__The problem__. Across all the entries below, how many lines contain the string "resistance"? The number by itself is the answer.

START Input records

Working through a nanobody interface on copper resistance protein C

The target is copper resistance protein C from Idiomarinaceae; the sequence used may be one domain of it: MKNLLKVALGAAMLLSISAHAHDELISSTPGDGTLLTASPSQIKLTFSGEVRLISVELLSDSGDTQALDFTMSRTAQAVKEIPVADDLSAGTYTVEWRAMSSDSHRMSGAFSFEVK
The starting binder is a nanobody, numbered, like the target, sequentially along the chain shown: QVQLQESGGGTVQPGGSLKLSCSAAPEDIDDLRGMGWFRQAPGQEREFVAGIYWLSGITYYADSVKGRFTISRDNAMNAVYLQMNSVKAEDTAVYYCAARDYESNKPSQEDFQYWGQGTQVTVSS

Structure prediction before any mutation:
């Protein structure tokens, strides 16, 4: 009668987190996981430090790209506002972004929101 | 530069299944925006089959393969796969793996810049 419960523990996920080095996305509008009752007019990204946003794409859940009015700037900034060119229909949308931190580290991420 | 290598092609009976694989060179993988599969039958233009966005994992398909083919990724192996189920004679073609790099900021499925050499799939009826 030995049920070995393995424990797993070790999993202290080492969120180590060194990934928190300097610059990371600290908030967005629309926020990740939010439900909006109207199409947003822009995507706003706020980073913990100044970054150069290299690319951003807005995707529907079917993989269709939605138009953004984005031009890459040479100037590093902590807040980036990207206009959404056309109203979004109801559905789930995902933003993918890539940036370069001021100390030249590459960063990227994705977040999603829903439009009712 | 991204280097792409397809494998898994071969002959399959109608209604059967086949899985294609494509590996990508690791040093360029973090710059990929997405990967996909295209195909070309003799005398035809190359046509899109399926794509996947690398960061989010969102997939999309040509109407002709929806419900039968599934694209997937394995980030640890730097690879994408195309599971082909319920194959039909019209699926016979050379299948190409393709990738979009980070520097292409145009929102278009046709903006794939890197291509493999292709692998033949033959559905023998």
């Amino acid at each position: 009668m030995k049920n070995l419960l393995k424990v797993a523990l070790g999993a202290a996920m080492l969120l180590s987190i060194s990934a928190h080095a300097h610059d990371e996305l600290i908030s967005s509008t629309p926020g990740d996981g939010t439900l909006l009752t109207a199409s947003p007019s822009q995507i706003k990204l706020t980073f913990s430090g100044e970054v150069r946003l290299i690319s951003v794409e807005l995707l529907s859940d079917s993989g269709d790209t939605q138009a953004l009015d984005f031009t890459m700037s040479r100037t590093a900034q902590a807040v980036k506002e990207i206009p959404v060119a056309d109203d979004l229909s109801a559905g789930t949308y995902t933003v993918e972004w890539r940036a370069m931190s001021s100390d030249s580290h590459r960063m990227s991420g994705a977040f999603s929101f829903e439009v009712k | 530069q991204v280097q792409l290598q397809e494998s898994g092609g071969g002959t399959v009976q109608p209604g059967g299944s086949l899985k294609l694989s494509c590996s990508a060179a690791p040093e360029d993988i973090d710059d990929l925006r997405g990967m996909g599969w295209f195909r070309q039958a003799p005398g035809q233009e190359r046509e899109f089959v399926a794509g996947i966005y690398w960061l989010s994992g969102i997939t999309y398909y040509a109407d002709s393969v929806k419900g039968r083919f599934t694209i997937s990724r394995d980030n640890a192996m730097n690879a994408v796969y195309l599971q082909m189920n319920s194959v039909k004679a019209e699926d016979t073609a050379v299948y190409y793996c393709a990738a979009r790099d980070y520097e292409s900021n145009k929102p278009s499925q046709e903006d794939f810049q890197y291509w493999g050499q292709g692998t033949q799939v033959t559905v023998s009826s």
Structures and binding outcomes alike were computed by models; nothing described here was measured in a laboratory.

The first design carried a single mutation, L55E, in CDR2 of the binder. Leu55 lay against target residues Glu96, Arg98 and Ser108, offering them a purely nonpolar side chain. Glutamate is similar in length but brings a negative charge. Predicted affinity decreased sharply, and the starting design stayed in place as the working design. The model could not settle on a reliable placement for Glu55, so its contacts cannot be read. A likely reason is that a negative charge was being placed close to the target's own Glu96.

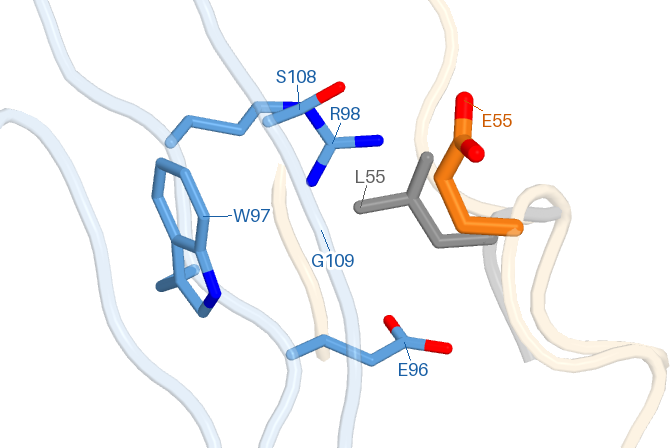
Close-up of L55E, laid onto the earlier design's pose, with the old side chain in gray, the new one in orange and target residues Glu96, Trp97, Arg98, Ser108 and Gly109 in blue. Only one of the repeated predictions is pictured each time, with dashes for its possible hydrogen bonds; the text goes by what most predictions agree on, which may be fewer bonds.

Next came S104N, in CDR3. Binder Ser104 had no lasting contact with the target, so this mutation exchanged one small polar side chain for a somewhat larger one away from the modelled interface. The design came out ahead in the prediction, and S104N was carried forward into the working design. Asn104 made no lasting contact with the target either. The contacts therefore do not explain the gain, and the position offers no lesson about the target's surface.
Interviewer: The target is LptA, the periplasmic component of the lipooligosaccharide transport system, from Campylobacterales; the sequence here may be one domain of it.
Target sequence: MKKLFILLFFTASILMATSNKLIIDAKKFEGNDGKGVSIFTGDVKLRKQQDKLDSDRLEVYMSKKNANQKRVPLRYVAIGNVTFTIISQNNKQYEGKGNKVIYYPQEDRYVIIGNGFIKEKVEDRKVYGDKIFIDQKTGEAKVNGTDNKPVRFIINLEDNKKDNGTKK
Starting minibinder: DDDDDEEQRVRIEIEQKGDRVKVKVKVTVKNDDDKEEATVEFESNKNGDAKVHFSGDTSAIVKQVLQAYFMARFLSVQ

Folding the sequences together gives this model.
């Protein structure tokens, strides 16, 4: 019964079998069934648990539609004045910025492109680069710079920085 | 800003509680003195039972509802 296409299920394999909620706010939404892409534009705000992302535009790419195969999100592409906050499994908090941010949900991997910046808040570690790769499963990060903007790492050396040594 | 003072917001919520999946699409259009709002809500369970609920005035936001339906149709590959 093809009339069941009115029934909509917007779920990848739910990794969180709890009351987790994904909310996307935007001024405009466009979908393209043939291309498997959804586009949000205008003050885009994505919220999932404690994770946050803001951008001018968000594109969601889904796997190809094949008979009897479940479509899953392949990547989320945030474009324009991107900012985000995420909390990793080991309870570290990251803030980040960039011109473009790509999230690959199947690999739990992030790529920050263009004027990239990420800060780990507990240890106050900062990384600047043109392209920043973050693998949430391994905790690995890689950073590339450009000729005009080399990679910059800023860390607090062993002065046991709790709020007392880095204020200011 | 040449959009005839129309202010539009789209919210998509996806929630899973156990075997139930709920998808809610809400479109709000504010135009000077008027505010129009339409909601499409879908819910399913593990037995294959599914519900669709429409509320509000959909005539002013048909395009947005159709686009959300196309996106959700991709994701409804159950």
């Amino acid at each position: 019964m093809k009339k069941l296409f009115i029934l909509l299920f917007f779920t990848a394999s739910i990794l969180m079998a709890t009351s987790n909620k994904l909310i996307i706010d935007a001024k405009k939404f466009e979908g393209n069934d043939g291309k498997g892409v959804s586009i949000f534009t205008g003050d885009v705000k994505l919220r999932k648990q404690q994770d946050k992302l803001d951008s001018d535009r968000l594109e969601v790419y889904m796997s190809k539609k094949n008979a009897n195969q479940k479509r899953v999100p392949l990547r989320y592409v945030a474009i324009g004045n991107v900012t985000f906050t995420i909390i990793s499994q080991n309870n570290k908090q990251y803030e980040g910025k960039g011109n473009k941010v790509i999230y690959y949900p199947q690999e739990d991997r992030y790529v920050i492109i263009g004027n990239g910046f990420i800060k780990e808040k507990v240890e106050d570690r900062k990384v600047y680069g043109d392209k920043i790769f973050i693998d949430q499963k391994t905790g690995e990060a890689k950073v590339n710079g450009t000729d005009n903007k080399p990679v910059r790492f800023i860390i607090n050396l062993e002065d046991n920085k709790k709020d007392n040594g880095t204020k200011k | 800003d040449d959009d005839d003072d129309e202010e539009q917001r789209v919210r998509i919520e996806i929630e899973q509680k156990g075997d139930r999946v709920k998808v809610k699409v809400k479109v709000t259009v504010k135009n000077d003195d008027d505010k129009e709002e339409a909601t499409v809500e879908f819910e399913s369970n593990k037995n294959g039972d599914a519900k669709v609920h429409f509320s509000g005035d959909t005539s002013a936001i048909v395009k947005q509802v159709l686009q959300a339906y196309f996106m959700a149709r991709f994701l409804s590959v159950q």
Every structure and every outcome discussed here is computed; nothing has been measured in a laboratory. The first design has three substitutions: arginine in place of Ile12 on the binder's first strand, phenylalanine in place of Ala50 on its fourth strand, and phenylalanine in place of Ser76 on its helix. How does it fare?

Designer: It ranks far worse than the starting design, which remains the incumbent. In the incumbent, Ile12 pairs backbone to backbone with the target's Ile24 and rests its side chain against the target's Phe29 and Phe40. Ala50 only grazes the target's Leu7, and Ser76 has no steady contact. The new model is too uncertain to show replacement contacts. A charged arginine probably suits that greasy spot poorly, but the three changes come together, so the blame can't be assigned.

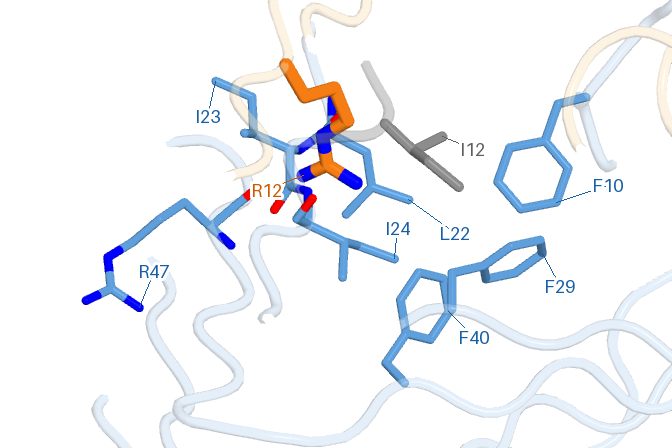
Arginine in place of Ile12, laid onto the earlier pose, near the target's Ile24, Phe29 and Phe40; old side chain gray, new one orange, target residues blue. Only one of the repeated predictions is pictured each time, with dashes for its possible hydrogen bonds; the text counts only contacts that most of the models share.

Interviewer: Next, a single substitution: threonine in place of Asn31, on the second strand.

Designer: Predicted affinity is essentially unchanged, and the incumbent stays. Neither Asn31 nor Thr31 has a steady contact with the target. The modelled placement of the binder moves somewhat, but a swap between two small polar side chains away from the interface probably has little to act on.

END Input records

__Output__. 2